▸ **What this task involves**
Which lines below contain the word "becomes"? Copy each of them.

▸ **Records provided**

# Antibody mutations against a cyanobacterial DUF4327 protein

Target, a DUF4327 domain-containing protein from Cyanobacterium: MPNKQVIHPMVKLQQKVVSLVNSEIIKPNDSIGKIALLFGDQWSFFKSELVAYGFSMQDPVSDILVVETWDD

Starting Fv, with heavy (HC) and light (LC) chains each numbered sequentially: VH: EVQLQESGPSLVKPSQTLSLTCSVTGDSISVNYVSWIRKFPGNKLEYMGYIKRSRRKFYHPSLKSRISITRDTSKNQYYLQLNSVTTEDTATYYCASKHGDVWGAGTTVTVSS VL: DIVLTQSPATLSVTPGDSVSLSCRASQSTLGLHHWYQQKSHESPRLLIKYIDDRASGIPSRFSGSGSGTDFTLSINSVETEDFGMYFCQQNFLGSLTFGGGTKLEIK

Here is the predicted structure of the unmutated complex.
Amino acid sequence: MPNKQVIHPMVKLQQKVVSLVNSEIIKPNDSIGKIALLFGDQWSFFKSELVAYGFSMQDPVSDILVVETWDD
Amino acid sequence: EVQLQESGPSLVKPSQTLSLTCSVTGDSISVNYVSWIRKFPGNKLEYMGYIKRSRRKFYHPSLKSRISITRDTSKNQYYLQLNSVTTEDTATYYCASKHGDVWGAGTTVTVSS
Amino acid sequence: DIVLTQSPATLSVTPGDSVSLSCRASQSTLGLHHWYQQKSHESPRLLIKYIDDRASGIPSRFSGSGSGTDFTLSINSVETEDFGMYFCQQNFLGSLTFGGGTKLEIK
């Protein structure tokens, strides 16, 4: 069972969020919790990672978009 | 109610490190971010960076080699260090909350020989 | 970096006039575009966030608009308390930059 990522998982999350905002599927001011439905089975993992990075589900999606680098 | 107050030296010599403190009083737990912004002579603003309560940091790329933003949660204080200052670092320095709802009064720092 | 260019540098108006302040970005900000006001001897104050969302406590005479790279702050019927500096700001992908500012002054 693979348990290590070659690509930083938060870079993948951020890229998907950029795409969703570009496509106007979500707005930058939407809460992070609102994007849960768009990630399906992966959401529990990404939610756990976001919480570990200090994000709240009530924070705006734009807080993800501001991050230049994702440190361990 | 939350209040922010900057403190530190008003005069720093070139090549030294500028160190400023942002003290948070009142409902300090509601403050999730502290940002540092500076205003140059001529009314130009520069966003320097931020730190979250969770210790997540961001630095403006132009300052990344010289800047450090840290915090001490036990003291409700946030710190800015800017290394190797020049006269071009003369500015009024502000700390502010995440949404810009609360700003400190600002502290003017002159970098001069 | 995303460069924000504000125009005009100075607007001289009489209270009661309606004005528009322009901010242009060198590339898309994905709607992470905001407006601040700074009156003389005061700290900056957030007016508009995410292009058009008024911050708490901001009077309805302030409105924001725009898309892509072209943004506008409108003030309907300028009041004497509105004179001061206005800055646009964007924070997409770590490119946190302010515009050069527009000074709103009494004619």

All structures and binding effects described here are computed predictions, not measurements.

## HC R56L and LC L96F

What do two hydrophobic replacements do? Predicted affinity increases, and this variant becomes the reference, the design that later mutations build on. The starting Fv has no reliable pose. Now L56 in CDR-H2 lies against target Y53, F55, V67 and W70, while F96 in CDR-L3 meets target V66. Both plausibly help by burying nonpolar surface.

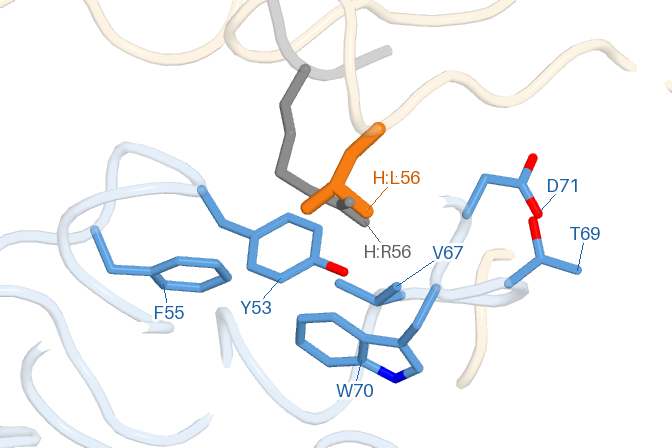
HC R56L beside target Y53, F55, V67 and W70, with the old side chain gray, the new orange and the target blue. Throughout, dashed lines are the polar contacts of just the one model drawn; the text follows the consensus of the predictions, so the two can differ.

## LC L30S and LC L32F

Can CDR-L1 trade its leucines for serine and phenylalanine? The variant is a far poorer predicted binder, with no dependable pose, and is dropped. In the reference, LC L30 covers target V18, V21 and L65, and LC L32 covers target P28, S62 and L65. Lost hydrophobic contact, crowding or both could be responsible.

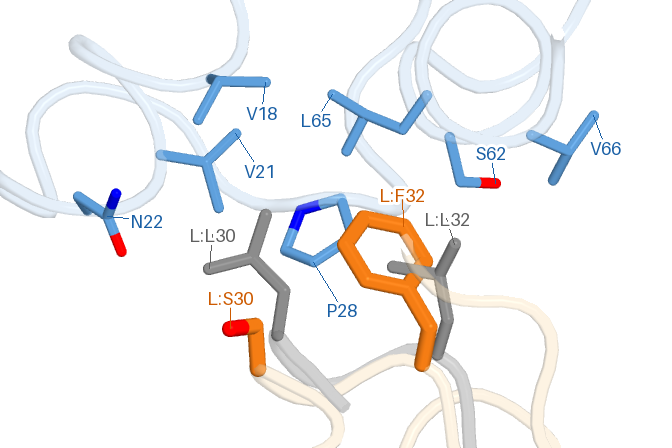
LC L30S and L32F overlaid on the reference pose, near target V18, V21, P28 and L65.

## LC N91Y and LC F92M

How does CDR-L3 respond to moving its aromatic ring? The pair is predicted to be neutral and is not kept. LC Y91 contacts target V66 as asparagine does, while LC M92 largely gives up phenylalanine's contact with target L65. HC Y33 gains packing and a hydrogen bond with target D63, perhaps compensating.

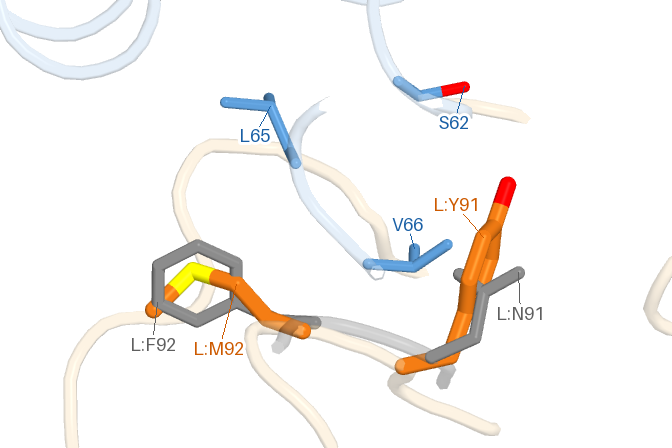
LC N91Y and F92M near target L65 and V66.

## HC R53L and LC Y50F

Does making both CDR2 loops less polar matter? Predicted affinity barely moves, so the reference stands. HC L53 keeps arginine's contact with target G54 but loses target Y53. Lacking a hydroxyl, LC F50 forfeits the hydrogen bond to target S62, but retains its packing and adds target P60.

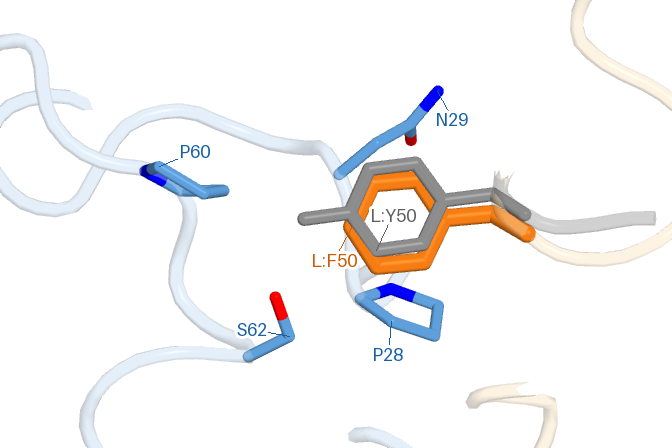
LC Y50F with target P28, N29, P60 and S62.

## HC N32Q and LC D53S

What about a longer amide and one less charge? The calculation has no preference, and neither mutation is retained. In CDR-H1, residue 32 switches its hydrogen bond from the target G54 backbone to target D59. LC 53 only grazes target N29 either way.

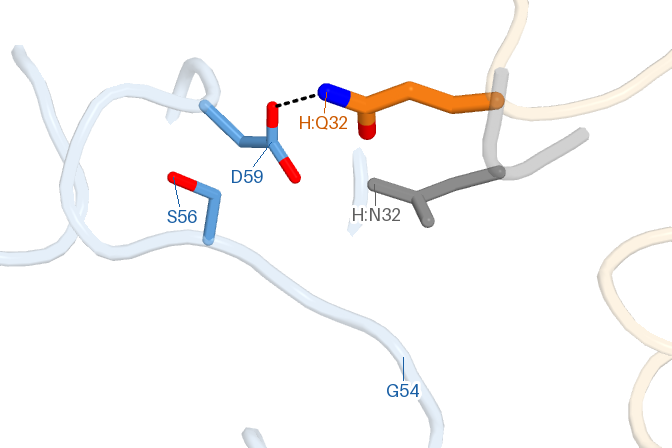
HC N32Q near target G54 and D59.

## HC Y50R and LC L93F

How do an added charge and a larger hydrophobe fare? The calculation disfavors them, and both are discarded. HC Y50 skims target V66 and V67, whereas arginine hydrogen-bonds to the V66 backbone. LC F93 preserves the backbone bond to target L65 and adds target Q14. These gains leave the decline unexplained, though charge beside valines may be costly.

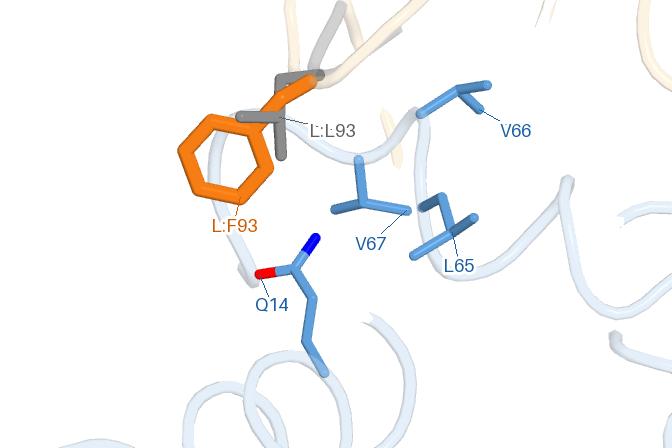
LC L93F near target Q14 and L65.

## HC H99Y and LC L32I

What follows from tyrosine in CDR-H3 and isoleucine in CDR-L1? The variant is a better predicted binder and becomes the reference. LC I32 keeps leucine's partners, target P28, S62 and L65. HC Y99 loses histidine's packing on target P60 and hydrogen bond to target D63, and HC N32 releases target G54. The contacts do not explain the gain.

▸ **Answer below**
What do two hydrophobic replacements do? Predicted affinity increases, and this variant becomes the reference, the design that later mutations build on. The starting Fv has no reliable pose. Now L56 in CDR-H2 lies against target Y53, F55, V67 and W70, while F96 in CDR-L3 meets target V66. Both plausibly help by burying nonpolar surface.
What follows from tyrosine in CDR-H3 and isoleucine in CDR-L1? The variant is a better predicted binder and becomes the reference. LC I32 keeps leucine's partners, target P28, S62 and L65. HC Y99 loses histidine's packing on target P60 and hydrogen bond to target D63, and HC N32 releases target G54. The contacts do not explain the gain.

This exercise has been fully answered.